Several officials from Colombia’s Ministry of Defense privately suspected corruption in the process that saw former Navy Admiral Gabriel Arango Bacci acquitted in 2009 of all charges relating to ties with drug traffickers, a WikiLeaks cable revealed Wednesday.
These suspicions were very much in line with the U.S. sentiment at the time about the surprise turn around in an investigation that seemed set to sentence Arango earlier in 2009.
The then-U.S Ambassador William Brownfield responded publicly at the time that there was clear evidence to implicate Arango of having drug trafficking ties and that the case was very much within U.S. interests as those narcotics reached U.S. shores. He was immediately reprimanded for these comments by the Supreme Court for interference in Colombian internal affairs.
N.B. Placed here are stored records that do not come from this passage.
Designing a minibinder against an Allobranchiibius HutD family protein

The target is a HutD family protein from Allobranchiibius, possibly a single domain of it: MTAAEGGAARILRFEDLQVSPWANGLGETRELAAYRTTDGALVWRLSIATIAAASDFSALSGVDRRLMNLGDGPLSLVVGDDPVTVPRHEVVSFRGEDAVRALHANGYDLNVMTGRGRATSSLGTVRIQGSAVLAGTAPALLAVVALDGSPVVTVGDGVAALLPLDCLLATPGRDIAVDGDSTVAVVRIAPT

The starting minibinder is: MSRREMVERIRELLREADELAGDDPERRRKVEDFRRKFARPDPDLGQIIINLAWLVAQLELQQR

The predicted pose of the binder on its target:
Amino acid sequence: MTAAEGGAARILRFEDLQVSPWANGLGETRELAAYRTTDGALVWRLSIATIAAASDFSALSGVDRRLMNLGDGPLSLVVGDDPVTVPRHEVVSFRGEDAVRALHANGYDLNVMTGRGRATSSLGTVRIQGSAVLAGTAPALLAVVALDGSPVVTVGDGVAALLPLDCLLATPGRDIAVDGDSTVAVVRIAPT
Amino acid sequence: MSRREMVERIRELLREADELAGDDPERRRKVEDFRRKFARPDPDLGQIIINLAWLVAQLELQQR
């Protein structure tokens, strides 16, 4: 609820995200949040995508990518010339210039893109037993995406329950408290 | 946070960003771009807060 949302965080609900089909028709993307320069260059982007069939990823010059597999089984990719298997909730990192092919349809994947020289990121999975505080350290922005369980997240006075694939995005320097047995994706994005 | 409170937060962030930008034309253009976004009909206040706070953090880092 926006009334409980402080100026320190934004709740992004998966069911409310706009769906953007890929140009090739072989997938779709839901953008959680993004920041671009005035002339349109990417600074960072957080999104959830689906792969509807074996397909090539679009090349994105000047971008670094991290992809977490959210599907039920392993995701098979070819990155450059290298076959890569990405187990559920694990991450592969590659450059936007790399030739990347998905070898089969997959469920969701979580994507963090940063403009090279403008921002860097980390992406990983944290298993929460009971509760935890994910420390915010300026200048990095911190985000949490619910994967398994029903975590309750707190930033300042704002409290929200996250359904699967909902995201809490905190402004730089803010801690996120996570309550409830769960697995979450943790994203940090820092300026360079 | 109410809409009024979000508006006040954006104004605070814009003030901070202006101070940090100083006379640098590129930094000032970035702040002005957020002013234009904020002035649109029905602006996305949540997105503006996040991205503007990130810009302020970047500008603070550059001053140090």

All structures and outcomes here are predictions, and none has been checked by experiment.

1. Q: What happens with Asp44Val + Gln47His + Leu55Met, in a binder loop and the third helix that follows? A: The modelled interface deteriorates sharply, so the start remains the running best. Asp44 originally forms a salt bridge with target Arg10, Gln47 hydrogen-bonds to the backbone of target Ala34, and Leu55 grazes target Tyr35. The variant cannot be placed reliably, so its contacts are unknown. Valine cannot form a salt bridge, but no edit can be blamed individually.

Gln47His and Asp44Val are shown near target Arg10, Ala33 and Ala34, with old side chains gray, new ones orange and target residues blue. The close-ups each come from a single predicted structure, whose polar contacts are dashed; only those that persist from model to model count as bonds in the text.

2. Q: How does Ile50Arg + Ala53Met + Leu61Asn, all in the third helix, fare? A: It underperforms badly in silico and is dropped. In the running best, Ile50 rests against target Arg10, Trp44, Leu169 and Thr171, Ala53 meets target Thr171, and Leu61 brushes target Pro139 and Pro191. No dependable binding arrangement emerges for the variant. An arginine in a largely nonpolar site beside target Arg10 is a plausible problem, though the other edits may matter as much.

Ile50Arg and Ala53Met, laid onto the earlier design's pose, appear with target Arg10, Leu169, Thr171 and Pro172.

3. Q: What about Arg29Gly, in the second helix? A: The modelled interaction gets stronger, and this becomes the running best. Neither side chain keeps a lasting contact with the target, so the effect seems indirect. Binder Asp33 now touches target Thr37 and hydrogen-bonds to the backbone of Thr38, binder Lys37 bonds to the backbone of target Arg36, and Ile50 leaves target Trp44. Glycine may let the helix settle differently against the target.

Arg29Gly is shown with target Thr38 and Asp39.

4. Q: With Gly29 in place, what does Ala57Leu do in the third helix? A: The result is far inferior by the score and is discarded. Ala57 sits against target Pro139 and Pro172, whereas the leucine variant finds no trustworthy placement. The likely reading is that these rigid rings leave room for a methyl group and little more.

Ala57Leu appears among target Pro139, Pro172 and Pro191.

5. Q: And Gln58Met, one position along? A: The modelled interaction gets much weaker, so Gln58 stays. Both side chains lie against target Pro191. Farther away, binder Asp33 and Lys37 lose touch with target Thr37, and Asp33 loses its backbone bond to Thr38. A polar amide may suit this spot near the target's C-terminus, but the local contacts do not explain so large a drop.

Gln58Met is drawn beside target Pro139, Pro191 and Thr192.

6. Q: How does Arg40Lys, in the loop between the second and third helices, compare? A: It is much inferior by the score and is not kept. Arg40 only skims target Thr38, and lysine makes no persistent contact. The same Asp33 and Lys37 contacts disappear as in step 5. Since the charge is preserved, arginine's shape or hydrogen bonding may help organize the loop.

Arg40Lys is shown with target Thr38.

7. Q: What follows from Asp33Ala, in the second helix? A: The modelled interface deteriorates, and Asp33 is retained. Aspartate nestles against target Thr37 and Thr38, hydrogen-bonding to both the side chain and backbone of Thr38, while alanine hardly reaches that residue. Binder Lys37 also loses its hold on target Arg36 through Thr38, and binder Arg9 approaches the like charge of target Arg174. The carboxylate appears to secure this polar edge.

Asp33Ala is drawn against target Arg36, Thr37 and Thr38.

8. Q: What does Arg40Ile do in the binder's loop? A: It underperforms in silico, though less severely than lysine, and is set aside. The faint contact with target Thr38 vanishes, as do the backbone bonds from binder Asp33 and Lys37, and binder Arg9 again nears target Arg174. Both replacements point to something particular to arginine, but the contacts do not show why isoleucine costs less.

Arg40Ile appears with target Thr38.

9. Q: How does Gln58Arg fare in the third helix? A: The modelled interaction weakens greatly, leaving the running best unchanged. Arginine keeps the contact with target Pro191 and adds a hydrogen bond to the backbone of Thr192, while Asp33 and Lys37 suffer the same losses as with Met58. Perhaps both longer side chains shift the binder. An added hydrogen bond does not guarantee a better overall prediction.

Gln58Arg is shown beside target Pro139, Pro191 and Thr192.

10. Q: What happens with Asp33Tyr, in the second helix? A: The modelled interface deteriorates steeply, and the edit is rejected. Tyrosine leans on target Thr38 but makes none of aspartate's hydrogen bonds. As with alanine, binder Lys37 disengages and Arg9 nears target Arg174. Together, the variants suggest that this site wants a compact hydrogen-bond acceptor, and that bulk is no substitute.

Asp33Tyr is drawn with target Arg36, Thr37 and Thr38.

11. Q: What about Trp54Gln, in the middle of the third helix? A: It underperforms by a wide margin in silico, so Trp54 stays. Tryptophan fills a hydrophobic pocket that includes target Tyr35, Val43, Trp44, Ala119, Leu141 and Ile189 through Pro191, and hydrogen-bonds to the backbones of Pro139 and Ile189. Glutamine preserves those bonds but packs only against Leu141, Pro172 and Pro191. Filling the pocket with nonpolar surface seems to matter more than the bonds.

However, according to a cable dated November 13, 2009, Brownfiled privately received the backing of the then-Defense Minister Gabriel Silva in a meeting between the two, with Silva commenting how he needed displays of public support if he was to uncover corruption within the armed forces.
In 2008 a military tribunal found Bacci guilty of receiving $115,000 for selling the coordinates of Navy patrols to drug traffickers, in order for the traffickers to be able to avoid authorities and safely transport drugs out of Colombia. Bacci had requested a civil hearing before the Supreme Court in order to try to prove his innocence.
Brownfield notes in the cable how events turned in favor of Arango when a new prosecutor was assigned to the case by the acting Prosecutor General Guillermo Mendoza Diago. The prosecutor instantly accused Navy Commander Guillermo Barrera of mounting a campaign to discredit Arango by positing false accusations against him and dismissed several significant pieces of evidence from sources against Arango due to their contact with the DEA and CIA.
Brownfiled commented in the cable that he found these particular developments “disturbing,” and that they represented a “serious setback for the Colombian justice system.”
Arango was eventually acquitted on December 3, 2009, on the grounds that there was a lack of evidence. Brownfield referred to the event as an “expected yet troubling development,” and cautioned what its implications could be with regards to creating a culture of immunity among senior ranking officials in Colombian armed forces.